* Exercise requirements
From the line containing "LC S96->V and LC L97->V, with" down to the last line of the material, return those lines verbatim and only those.

☆ ☆ ☆ ☆ ☆

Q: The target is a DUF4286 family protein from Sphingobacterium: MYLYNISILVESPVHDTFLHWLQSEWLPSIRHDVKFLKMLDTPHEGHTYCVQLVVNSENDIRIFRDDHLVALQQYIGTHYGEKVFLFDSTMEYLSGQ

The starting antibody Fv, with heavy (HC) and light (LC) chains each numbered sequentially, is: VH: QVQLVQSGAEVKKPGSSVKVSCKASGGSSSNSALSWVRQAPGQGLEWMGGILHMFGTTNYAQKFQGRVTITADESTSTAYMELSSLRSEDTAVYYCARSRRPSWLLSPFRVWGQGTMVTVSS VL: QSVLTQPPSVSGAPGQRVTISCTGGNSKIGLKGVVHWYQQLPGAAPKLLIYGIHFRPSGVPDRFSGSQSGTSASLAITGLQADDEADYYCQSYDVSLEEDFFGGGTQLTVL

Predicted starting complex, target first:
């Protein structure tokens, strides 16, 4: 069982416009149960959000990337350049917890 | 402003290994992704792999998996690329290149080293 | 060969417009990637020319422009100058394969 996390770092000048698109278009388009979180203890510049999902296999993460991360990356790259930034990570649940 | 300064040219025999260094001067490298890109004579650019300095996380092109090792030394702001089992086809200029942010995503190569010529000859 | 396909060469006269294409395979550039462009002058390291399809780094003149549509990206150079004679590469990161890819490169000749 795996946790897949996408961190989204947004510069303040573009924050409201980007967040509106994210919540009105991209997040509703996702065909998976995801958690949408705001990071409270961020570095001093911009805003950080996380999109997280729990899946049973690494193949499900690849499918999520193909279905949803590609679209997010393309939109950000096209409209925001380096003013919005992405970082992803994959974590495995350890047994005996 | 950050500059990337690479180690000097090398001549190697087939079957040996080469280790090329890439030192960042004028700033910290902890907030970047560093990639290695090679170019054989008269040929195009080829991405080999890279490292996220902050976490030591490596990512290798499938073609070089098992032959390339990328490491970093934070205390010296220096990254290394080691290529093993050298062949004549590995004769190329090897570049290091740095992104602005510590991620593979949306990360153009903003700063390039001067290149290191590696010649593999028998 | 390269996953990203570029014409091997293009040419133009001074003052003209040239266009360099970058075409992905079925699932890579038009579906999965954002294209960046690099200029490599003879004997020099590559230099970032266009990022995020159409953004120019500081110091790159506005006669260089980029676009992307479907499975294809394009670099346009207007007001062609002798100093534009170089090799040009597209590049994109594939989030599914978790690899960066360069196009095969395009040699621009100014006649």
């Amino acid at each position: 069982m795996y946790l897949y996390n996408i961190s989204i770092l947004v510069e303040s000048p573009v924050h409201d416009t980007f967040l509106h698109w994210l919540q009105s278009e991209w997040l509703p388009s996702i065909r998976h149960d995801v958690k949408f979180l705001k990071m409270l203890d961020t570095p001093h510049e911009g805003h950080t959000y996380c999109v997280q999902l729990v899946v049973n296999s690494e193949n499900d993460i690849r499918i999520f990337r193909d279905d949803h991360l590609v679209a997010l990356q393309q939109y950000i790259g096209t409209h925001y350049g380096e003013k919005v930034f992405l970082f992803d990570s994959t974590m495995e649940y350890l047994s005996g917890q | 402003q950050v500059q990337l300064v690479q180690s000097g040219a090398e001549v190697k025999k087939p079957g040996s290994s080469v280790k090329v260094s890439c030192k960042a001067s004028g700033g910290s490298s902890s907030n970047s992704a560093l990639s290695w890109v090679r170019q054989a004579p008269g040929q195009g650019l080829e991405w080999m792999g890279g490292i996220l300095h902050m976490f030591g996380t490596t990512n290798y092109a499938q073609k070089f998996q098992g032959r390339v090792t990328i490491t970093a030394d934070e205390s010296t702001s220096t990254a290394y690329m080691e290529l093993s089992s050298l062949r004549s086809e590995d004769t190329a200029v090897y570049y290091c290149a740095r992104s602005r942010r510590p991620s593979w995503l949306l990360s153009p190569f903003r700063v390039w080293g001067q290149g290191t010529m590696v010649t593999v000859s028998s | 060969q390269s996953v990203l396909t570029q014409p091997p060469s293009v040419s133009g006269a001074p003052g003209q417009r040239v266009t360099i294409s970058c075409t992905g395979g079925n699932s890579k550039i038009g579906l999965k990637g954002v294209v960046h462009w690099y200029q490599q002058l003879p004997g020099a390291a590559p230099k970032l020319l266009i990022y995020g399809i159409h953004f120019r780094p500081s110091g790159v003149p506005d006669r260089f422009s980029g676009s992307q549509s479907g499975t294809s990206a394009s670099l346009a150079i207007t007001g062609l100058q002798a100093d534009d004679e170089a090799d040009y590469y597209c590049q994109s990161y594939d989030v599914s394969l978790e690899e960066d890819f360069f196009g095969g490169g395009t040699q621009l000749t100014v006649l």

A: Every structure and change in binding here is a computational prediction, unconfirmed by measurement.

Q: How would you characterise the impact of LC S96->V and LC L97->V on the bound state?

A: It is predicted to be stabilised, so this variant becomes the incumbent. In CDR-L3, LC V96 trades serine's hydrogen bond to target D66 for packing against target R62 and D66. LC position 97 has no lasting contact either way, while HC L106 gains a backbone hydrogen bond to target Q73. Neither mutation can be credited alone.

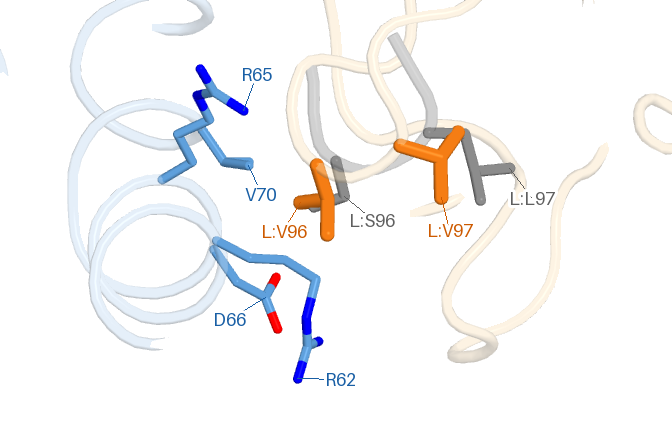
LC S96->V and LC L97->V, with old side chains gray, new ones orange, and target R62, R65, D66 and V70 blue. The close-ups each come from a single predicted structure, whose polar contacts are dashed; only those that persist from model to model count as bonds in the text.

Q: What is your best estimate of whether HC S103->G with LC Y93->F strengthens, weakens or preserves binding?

☆ ☆ ☆ ☆ ☆

* Response below
LC S96->V and LC L97->V, with old side chains gray, new ones orange, and target R62, R65, D66 and V70 blue. The close-ups each come from a single predicted structure, whose polar contacts are dashed; only those that persist from model to model count as bonds in the text.

Q: What is your best estimate of whether HC S103->G with LC Y93->F strengthens, weakens or preserves binding?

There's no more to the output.